CEOs who take a personal interest in their brand’s success always generate better coverage. Blakely never took the “fake it before you make it” stance in the press. She took her failures and turned them into stories about resilience. Her career-focused and ambitious customers could relate to her humble fax-machine sales beginnings. Blakely famously said she’s “game for anything,” and it’s the company who has to reign her in.

Blakely celebrates her female strengths, recently claiming she ran the business from “intuition, vulnerability, and empathy,” which recently led to an acquisition by private equity firm Blackstone in November 2021.

From the start, Blakely refined her story, kept it authentic, and told it over and repeatedly. She never deviated from her why, and she never glossed over speed bumps or failures. That’s why, despite her elite success, women the world over related to Blakely. Her approachability gives her another lever to pull, she can celebrate her wins and women celebrate with her.

 

The Not-So-Overnight Success of Product Placement

We always had PR and grassroots marketing at the forefront of what we did. It was getting the word out any way we could: speaking engagements, sampling,” said Spanx CEO Laurie Ann Goldman.

In the halls of famous breakthroughs, The Oprah Effect is perhaps one of the most celebrated. With Spanx, when Oprah included them on her list of favorite things, for many women, it was the first time they’d heard of the product. But Sara Blakely had been sending celebrities, stylists, and female icons Spanx samples from the very beginning, and she wasn’t cheap about it. Blakely sent full gift baskets, with enough product to make sure every celebrity had enough to get through the week, no matter how intense their appearance calendar was. By the time Gwyneth Paltrow said on the red carpet that Spanx was her post-baby-body secret in 2003, Spanx was already a well-known insider secret. “Word of mouth and the media are so much more powerful and believable, so that’s the route I went,” said Blakely.

Blakely knew: place your product consistently, earn the trust of celebrity influencers, and it pays off. It looks like an overnight success, but in fact, Blakely had been doing product gifting for years, and she did it with class.

 

Absolute Customer Clarity

Blakely knew: if you’re for everyone, you’re for no one. When she first started sending celebrity gift baskets, she targeted Oprah because she was open about her weight challenges, and Kim Kardashian because of her famous booty. Despite her success in famous retailers, direct-to-consumer sales are at the heart of the Spanx expansion, making up 70% of its sales, which means Spanx has to develop deep relationships with their target customers.

If you look at Spanx coverage over the years, Blakely was disciplined about keeping to her “why.” Customer clarity allows Blakely to stay focused on her “why,” which is a much more appealing story than a product story.

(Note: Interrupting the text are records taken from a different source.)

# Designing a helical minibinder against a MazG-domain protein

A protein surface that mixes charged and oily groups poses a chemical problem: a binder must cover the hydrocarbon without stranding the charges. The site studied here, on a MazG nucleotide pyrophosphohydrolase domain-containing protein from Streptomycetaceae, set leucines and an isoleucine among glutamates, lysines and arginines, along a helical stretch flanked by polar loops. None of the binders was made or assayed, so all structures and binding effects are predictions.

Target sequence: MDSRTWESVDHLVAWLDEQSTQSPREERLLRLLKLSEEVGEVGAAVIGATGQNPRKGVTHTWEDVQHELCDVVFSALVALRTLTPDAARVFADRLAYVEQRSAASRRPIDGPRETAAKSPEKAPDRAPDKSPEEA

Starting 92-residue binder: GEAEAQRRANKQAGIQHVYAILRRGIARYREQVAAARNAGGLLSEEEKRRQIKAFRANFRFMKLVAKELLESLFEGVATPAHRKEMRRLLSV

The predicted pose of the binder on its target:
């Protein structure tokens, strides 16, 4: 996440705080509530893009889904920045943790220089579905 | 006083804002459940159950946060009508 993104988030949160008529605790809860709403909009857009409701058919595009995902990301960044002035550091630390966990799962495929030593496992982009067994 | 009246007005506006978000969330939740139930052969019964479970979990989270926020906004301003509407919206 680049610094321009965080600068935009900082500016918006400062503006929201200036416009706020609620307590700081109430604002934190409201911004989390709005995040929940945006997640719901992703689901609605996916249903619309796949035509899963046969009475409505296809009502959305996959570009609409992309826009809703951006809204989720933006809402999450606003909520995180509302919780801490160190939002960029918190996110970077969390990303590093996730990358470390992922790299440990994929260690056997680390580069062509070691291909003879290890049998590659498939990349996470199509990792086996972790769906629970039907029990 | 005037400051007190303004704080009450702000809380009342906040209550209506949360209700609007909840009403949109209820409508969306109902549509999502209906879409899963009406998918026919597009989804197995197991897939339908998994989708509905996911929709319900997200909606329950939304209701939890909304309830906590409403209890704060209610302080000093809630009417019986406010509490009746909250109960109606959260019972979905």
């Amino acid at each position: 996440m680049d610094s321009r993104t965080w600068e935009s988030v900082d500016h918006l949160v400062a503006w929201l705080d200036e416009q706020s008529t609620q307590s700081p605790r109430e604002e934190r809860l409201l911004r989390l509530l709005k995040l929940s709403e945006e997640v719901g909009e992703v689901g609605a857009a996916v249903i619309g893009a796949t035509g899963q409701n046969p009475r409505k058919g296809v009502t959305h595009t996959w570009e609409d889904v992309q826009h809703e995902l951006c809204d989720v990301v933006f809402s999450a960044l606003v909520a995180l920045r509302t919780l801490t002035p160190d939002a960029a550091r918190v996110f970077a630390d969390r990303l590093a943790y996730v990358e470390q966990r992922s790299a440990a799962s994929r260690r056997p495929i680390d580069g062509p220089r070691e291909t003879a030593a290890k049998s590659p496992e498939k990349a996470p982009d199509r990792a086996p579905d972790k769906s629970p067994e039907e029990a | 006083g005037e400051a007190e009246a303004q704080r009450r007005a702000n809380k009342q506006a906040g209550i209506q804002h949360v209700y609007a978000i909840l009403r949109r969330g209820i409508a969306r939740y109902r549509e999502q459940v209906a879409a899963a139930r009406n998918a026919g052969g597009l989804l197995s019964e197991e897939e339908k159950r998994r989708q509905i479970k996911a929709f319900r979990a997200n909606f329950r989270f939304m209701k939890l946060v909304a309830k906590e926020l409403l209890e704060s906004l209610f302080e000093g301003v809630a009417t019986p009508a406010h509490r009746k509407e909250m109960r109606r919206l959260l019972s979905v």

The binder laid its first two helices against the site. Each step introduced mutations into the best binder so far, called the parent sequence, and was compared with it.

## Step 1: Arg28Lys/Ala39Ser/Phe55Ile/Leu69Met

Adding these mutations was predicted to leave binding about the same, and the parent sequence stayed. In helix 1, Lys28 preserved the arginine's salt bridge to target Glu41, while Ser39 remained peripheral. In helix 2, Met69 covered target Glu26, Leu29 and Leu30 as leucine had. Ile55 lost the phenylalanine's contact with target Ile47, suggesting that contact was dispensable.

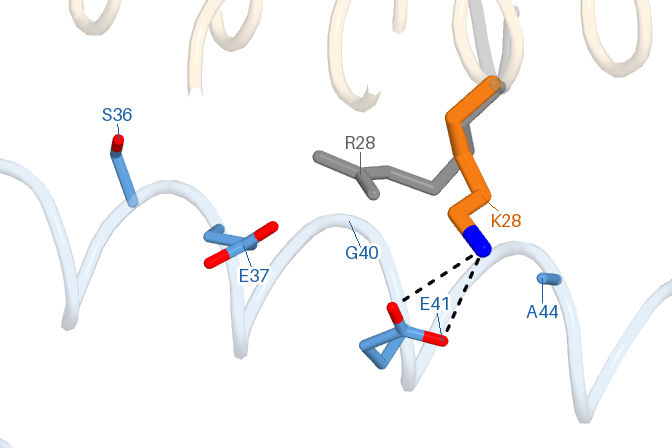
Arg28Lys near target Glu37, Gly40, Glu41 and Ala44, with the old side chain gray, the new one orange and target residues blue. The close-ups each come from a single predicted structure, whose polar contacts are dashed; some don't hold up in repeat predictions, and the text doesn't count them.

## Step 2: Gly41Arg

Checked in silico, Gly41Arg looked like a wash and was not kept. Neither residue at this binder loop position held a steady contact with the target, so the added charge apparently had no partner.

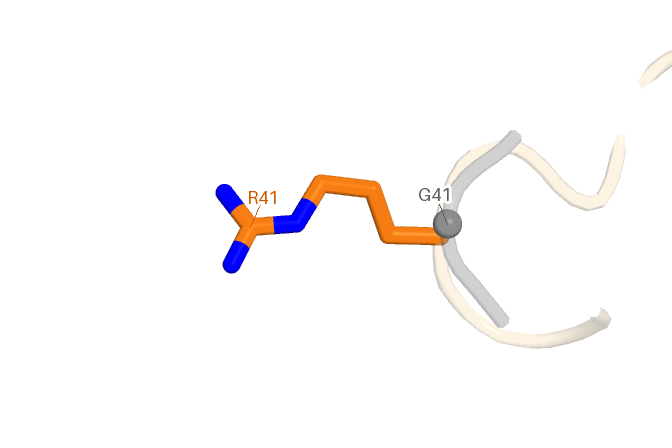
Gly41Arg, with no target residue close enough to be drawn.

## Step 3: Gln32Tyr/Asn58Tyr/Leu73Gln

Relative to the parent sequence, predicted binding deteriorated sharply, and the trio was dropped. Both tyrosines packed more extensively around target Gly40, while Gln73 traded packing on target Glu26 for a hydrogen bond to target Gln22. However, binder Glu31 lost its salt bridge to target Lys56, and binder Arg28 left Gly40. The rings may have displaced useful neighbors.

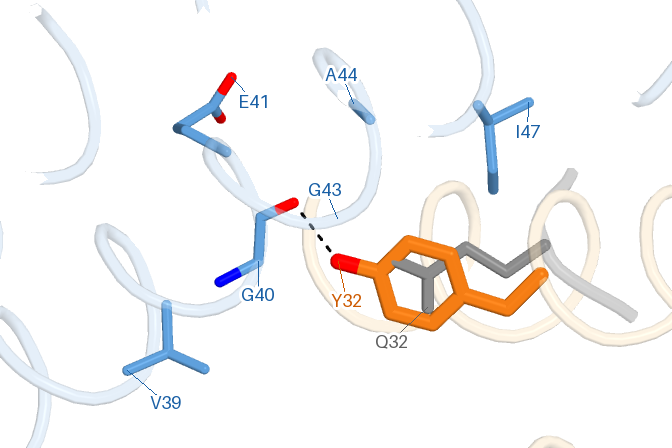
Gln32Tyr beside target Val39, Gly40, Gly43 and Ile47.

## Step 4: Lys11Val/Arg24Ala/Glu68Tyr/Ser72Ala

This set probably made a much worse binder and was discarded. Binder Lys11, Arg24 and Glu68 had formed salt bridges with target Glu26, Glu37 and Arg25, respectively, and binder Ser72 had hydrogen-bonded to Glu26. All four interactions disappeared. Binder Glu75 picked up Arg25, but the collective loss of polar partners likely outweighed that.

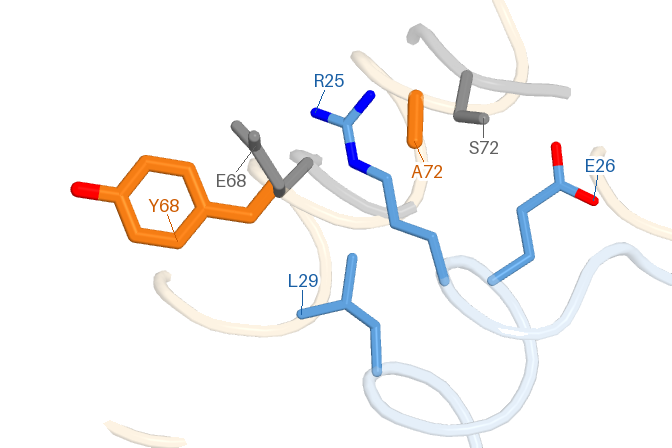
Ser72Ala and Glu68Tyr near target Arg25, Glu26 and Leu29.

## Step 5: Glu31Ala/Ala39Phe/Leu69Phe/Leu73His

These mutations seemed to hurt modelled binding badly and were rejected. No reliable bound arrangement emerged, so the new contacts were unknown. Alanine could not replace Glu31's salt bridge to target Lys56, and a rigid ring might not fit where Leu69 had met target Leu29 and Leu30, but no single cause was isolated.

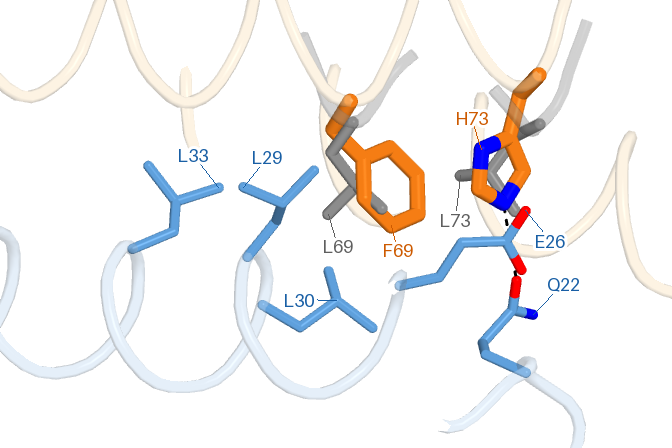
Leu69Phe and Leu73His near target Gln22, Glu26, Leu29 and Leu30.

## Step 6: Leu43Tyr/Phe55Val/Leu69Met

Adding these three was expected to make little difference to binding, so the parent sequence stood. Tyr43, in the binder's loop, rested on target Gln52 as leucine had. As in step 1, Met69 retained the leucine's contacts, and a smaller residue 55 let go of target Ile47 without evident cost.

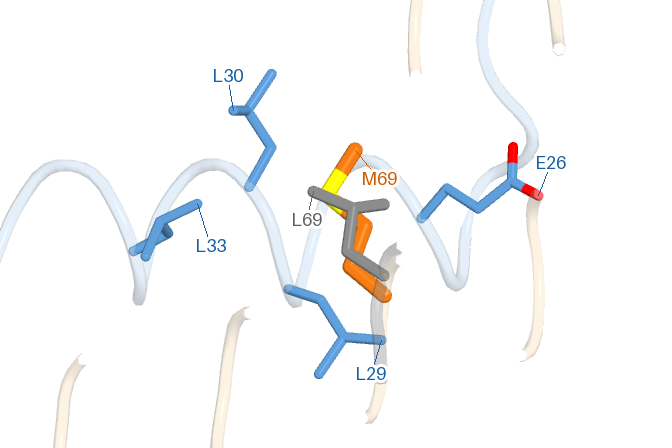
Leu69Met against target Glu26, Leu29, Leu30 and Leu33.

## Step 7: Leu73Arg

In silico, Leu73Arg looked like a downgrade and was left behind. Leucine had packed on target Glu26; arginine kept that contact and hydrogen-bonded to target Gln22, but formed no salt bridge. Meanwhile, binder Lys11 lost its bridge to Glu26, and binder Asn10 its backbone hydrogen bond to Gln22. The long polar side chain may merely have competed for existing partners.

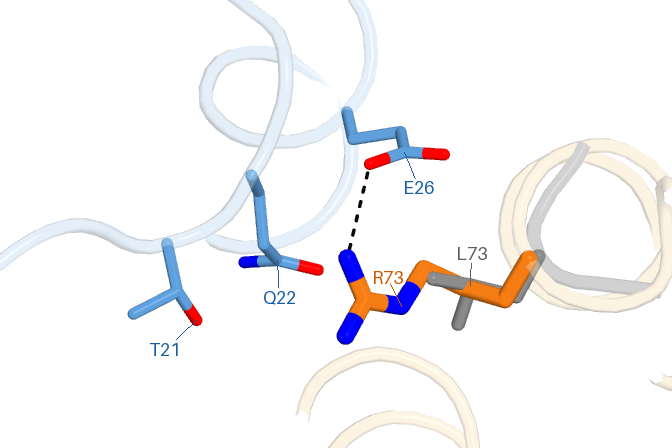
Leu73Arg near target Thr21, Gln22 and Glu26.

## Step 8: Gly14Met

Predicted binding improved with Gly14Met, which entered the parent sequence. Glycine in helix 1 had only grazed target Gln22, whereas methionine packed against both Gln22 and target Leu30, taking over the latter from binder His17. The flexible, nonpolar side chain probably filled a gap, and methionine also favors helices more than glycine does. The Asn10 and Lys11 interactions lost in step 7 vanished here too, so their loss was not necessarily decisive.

Blakely’s approachable voice is another key to the brand’s relatable success – she talks to her consumer the way they talk with their friends, from packaging to interviews, she just gives us enough to relate to her. Even her extravagances seemed relatable to her target market. You never hear about Blakely’s car or vacation homes. Instead, you hear about relatable splurges like when she bought Olivia Newton John’s Grease outfit; clothing her target market clearly remembers, and one that showcases a spectacular derriere.

Employing these three CEO publicity strategies doesn’t guarantee a billion-dollar business, but it does guarantee that you will get noticed. Everyone from consumers to venture capitalists and private equity firms like to know there’s a story there, and potential for brand affinity. The Spanx brand couldn’t have become so iconic without these three remarkable publicity strategies.